Благодаря мистической силе декламируемого рассказа даяк является героем, он оказывает гостеприимство божеству: следовательно, к даякам снизошло само божество, и они на самом деле принимают его. Декламация оказывается значительно более действенной, чем взывание или даже молитва. Она создает такую сопричастность, в которой, по выражению Перхэма, рассказчик отождествляется с героем. Перхэм совершенно справедливо объясняет этот факт мистическим характером менталитета даяков. Так же обстоит дело и у папуасов Новой Гвинеи. Когда в определенное время года они в очередной раз вспоминают о благодеяниях своих героев для того, чтобы ускорить рост таро, они также чувствуют реальное присутствие тех, о которых они рассказывают легенду, и идентифицируют себя с ними.
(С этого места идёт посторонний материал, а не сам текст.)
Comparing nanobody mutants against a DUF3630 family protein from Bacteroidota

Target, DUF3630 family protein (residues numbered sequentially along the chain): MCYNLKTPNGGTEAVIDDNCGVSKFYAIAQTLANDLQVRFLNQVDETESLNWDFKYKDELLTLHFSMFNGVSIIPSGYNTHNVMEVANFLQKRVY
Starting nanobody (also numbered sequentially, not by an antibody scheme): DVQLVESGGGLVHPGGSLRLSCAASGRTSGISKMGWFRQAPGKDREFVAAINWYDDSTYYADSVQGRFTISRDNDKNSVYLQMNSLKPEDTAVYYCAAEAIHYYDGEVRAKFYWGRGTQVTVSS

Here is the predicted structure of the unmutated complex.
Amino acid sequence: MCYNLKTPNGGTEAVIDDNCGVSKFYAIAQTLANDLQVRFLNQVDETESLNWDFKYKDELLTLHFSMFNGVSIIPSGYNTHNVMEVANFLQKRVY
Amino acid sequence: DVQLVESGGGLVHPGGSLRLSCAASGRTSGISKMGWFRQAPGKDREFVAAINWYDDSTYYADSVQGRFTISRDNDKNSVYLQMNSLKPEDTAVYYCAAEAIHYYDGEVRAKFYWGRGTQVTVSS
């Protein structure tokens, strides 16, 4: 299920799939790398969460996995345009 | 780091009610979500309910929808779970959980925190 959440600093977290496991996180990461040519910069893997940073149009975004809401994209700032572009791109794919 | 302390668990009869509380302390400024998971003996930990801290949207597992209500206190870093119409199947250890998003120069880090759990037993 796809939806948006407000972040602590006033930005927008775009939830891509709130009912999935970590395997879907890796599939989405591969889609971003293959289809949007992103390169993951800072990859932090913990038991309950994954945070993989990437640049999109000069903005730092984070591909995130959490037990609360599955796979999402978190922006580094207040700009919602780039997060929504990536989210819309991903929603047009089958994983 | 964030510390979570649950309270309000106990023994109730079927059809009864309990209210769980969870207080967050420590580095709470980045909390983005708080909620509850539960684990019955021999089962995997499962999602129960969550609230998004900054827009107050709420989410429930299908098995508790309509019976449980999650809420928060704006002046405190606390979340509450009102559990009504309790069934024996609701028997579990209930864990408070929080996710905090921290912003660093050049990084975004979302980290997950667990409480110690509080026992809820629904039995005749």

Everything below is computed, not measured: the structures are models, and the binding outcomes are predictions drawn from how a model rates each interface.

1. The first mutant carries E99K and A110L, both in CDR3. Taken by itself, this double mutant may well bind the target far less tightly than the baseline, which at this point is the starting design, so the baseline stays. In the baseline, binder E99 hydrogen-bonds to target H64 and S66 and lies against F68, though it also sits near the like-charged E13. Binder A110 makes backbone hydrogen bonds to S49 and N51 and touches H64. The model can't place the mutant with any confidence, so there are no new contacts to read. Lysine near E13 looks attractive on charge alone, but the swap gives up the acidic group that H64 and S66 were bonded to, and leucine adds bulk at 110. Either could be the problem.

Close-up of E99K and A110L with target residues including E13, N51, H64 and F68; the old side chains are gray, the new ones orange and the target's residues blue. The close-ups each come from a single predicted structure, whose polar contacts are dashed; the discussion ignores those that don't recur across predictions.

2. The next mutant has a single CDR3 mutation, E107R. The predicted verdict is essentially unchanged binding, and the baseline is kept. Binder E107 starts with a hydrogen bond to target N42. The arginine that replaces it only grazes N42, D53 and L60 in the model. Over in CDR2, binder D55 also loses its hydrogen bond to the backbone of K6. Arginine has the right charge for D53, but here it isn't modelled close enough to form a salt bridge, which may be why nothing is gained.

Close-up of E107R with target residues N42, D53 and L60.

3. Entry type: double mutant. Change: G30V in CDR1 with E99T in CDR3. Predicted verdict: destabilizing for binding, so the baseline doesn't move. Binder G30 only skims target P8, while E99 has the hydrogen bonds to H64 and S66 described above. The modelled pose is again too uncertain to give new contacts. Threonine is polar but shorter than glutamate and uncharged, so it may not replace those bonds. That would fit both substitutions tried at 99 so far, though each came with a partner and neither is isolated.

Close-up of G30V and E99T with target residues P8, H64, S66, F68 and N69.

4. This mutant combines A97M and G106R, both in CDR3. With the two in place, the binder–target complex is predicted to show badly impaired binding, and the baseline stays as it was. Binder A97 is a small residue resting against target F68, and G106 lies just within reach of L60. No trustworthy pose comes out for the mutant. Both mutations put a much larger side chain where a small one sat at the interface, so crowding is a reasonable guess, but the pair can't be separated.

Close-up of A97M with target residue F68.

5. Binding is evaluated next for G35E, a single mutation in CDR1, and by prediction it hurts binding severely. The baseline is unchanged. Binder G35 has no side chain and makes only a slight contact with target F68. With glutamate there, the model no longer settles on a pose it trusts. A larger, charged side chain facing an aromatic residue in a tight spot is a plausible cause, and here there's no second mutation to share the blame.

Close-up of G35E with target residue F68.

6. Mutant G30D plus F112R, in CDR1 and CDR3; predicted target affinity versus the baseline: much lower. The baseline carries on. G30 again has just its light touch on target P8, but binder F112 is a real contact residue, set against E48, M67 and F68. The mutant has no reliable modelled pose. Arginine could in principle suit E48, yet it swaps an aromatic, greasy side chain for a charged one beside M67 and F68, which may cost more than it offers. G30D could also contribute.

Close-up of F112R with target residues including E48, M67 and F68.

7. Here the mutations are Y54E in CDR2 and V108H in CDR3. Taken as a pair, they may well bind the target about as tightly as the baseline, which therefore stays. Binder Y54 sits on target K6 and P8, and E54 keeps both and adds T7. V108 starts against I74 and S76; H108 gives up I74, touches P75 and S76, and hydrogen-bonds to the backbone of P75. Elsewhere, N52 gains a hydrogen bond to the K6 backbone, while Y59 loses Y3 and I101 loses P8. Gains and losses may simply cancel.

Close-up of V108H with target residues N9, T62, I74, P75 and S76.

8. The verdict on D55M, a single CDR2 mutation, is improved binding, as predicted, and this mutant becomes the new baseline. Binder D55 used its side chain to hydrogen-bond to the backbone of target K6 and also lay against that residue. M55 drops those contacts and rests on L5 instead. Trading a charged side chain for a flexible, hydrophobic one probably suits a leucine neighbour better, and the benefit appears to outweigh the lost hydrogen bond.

В центральной части Целебеса «истории рассказывают только во время уборки риса, то есть обычно с августа по октябрь. Как правило, этот обычай соблюдают. Рассказывать истории в иное время считается как бы нарушением, которое может повлечь за собой неурожай, обычно и так весьма скудный. В этих рассказах (которые называют рассказами о предках) предки пребывают живыми, в качестве духов… Именно в это время года больше, чем во всякое другое, предкам оказывают почести, либо делая им подношения, либо восхваляя их деяния»[18]. Хотя наблюдатель и не сообщает об этом, не будет безосновательным предположить, что и тораджа, как и папуасы, приписывают декламации этих рассказов магическое свойство.
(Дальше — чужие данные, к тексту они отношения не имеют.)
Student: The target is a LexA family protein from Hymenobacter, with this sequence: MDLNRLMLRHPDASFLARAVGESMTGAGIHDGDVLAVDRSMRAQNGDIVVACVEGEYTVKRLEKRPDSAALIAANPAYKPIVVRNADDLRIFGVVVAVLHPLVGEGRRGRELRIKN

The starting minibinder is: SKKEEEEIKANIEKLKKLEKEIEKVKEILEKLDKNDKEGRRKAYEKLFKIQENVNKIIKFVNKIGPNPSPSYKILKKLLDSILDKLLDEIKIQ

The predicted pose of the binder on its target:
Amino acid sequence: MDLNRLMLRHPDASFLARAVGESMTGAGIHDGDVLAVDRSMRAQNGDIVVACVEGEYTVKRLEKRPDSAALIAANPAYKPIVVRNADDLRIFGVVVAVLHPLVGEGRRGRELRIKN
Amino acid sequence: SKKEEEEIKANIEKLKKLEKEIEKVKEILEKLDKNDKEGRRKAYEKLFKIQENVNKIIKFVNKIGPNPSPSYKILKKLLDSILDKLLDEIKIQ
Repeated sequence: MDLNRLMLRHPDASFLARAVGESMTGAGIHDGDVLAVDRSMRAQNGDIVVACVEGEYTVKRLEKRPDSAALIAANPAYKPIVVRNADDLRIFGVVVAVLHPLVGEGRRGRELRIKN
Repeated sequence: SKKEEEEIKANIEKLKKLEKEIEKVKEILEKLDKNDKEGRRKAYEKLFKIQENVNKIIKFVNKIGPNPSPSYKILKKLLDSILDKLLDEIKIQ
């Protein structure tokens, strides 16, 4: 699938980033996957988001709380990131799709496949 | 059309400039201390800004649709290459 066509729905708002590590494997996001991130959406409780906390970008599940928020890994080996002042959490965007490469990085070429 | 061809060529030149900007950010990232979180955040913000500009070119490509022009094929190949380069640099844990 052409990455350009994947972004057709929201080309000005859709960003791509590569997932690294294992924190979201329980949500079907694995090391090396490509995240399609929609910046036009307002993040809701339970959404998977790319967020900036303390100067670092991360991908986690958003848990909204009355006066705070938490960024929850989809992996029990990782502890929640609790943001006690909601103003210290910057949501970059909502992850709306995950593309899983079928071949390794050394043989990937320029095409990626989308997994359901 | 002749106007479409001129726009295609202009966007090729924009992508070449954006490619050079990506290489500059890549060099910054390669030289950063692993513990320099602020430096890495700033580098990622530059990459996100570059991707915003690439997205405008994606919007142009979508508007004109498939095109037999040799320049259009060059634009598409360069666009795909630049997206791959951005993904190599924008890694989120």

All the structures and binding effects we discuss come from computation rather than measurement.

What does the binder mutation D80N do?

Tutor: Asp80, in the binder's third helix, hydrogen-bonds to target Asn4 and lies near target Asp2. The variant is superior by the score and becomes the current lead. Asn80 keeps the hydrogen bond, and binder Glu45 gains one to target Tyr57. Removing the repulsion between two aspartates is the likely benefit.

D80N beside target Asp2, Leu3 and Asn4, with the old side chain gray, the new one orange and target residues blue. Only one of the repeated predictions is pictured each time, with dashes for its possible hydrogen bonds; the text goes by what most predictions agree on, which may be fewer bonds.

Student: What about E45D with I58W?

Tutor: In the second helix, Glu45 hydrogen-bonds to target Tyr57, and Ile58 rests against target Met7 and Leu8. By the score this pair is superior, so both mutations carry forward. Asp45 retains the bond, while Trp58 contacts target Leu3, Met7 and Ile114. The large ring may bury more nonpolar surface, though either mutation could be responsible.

IIВ Южной Америке, в обществах банту и в Западной Африке, на большинстве островов Океании, а также в других местах было отмечено очень неравное разделение земледельческого труда между полами. Почти всюду работы на огородах, плантациях и полях лежат в основном на женщинах, и при этом они должны выполнять еще и другие обязанности, например, ухаживать за детьми, готовить еду и т. п. Там, где мужчины не полностью избавлены от работы на полях, они обычно принимают в них участие, лишь совершая некоторые предварительные или заключительные операции. Они, например, должны на предназначенном для возделывания участке срубить деревья, выкорчевать пни и поднять целину. Однако собственно земледельческие работы выполняются только женщинами.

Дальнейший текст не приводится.